One million ethnic Uigurs are being held in a "massive internment camp that is shrouded in secrecy" by the Chinese government, says a United Nations Human Rights panel that has received multiple credible reports to back up their claim (this story has been percolating all summer long). According to Gay McDougall of the U.N. Committee on the Elimination of Racial Discrimination, you can tack an additional million people on to that initial figure: it’s estimated that another one million Muslims living in China’s western Xinjiang autonomous region have also been sent to similar camps for political indoctrination. The reasoning for this, according to Reuters, is that China’s sovereignty in the western Xinjiang autonomous region is being threatened by separatists and Islamic militants. The Uigurs mostly identify as Muslim, so there you go.
At the meeting in Geneva, McDougall was quoted as saying:
“We are deeply concerned at the many numerous and credible reports that we have received that in the name of combating religious extremism and maintaining social stability (China) has changed the Uighur autonomous region into something that resembles a massive internment camp that is shrouded in secrecy, a sort of ‘no rights zone.”

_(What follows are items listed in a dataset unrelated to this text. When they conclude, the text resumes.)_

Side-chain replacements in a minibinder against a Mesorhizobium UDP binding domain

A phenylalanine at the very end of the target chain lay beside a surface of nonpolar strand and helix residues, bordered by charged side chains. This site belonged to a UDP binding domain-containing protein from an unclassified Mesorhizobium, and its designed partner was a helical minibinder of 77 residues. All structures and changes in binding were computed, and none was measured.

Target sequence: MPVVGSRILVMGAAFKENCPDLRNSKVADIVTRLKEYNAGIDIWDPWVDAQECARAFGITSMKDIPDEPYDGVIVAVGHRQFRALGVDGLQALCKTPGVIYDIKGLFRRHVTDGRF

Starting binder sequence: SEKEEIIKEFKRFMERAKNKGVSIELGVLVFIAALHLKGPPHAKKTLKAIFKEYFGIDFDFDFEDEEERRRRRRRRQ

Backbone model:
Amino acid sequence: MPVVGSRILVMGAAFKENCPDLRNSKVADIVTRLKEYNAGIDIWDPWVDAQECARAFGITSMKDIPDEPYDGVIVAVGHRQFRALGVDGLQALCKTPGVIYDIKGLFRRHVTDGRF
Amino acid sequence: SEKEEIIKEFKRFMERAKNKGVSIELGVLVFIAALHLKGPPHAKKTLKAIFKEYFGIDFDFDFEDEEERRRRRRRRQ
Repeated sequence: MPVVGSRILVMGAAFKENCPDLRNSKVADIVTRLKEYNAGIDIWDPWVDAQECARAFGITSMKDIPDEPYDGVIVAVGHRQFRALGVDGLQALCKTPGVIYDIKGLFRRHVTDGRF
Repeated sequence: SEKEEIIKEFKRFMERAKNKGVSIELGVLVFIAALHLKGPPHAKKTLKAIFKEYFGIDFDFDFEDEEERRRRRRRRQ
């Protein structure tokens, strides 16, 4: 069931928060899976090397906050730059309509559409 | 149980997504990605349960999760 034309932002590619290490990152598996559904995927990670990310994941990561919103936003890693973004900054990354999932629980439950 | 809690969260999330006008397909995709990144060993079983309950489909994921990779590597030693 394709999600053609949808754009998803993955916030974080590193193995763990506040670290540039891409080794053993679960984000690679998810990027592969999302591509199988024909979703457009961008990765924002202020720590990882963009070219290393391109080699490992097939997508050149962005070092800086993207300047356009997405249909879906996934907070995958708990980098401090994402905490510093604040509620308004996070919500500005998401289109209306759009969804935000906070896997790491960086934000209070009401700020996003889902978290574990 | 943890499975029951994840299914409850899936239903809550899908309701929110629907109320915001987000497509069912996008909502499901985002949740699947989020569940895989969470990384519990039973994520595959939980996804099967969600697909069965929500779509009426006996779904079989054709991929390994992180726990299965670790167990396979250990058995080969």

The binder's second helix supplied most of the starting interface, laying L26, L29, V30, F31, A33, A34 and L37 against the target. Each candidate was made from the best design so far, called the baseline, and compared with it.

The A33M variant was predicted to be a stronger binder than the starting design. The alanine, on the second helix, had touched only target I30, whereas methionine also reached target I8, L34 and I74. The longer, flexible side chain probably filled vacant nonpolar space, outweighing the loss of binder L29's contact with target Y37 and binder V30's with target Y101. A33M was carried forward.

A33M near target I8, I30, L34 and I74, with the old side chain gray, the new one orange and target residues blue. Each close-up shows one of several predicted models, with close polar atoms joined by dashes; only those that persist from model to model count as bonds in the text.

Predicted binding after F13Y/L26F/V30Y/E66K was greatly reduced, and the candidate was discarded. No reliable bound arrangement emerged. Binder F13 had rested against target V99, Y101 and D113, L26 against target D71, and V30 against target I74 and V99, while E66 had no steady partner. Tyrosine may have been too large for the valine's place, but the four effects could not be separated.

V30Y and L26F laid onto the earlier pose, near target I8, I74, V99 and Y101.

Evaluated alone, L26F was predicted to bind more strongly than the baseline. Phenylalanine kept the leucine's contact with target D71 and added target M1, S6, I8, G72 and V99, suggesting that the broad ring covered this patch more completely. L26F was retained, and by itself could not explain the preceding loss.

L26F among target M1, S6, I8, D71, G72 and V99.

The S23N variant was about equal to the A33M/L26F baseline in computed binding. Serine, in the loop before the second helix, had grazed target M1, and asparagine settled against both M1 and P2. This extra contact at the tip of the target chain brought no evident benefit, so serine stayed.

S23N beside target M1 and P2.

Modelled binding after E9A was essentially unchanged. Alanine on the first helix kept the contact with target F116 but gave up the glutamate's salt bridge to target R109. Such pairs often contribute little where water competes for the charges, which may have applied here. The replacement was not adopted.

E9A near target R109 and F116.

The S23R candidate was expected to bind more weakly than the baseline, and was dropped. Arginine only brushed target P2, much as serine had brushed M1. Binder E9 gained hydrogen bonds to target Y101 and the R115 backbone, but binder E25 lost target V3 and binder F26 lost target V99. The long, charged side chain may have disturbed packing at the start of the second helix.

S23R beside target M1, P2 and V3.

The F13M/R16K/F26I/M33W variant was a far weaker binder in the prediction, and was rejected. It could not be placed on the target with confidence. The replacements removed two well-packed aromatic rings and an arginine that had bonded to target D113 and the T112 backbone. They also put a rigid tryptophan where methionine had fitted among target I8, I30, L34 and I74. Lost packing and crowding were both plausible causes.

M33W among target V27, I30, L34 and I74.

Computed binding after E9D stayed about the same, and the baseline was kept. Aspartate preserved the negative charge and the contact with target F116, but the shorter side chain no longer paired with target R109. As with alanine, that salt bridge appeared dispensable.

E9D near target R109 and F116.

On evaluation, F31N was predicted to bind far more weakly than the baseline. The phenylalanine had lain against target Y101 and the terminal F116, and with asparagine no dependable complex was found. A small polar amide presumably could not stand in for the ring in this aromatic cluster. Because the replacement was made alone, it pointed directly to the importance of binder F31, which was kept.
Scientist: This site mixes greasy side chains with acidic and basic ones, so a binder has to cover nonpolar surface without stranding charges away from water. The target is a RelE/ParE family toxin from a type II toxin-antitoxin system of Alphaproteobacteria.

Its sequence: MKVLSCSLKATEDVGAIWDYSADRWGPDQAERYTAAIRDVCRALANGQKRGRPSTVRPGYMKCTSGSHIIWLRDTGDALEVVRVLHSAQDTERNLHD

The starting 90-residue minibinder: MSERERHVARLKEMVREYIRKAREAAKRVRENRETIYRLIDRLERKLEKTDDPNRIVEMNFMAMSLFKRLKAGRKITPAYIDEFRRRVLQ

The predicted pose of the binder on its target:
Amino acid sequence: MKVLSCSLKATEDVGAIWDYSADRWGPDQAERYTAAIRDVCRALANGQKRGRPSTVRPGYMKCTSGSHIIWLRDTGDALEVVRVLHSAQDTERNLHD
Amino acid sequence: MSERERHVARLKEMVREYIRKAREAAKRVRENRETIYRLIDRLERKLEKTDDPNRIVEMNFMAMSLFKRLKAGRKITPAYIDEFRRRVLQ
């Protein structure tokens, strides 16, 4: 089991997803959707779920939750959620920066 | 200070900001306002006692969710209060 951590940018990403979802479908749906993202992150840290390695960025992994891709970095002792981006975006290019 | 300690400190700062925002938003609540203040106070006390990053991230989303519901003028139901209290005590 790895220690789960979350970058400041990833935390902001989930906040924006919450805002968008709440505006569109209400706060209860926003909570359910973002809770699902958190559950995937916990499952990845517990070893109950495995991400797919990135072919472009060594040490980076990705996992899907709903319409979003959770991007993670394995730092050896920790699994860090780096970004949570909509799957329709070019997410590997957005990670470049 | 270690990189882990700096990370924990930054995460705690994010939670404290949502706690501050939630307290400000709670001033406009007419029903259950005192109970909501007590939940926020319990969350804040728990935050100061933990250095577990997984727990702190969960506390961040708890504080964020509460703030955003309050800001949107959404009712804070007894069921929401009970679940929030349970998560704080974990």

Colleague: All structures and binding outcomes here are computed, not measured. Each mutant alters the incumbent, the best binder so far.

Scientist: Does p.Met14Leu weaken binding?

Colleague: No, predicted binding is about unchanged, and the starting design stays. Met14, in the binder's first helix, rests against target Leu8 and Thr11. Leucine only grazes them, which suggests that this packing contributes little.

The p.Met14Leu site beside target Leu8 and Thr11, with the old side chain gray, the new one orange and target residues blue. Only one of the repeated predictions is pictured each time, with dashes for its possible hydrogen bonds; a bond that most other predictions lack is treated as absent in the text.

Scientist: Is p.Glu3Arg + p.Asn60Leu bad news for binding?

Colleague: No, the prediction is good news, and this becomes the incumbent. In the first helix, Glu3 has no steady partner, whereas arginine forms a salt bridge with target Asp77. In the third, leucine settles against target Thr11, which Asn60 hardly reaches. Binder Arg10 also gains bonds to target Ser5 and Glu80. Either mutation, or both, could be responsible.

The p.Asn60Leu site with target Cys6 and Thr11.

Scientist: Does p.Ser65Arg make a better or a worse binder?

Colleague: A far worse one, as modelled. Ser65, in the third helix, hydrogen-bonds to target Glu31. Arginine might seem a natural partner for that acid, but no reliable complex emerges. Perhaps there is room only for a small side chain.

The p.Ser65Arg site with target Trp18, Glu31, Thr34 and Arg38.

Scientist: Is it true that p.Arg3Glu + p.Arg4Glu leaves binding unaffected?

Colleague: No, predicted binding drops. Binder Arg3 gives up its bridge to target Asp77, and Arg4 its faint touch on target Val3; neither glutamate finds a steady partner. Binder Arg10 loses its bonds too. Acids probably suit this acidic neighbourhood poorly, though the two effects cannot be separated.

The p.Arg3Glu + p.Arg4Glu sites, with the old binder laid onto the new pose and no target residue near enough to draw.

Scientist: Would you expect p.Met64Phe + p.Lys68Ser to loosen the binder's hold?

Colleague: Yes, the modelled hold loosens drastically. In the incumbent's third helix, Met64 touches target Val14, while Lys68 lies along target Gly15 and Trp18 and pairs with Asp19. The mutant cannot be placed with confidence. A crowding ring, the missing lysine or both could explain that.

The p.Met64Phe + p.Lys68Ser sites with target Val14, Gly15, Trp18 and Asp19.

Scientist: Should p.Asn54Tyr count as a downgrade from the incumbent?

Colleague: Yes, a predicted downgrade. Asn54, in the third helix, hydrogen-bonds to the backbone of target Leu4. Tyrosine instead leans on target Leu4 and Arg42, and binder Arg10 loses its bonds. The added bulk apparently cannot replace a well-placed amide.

The Chinese, for their part, have responded, "nuh-uh."
From The Globe & Mail:
The Chinese government has flatly denied rounding up large numbers of Muslims into internment centres for political indoctrination, telling a United Nations committee that such places do not exist.
The idea that “Xinjiang is a ‘no-rights zone’ is completely against the facts,” Hu Lianhe, deputy director-general of the Communist Party’s United Front Work Department, told members of the Committee on the Elimination of Racial Discrimination in Geneva Monday. He acknowledged that some criminals were given what he called “vocational education and employment training.”
But, he said, “there are no such things as re-education centres.” He added: “the argument that one million Uyghurs are detained in re-education centres is completely untrue.”
Well, that’d be great, were it not for the fact that as the Globe & Mail points out, an instructor who formerly worked at one of these imaginary re-education centers, along with a number of former detainees have stated that, yep, the camps are totally a thing. Satellite imagery of the camps? There’s some of that out there, too.
Those sent for re-education are said to be forced to take classes on Chinese communist ideology and Mandarin language classes.
Whether anything will become of the allegations put forth at the U.N. Committee on the Elimination of Racial Discrimination, or if additional evidence of re-education camps will be uncovered, remains to be seen.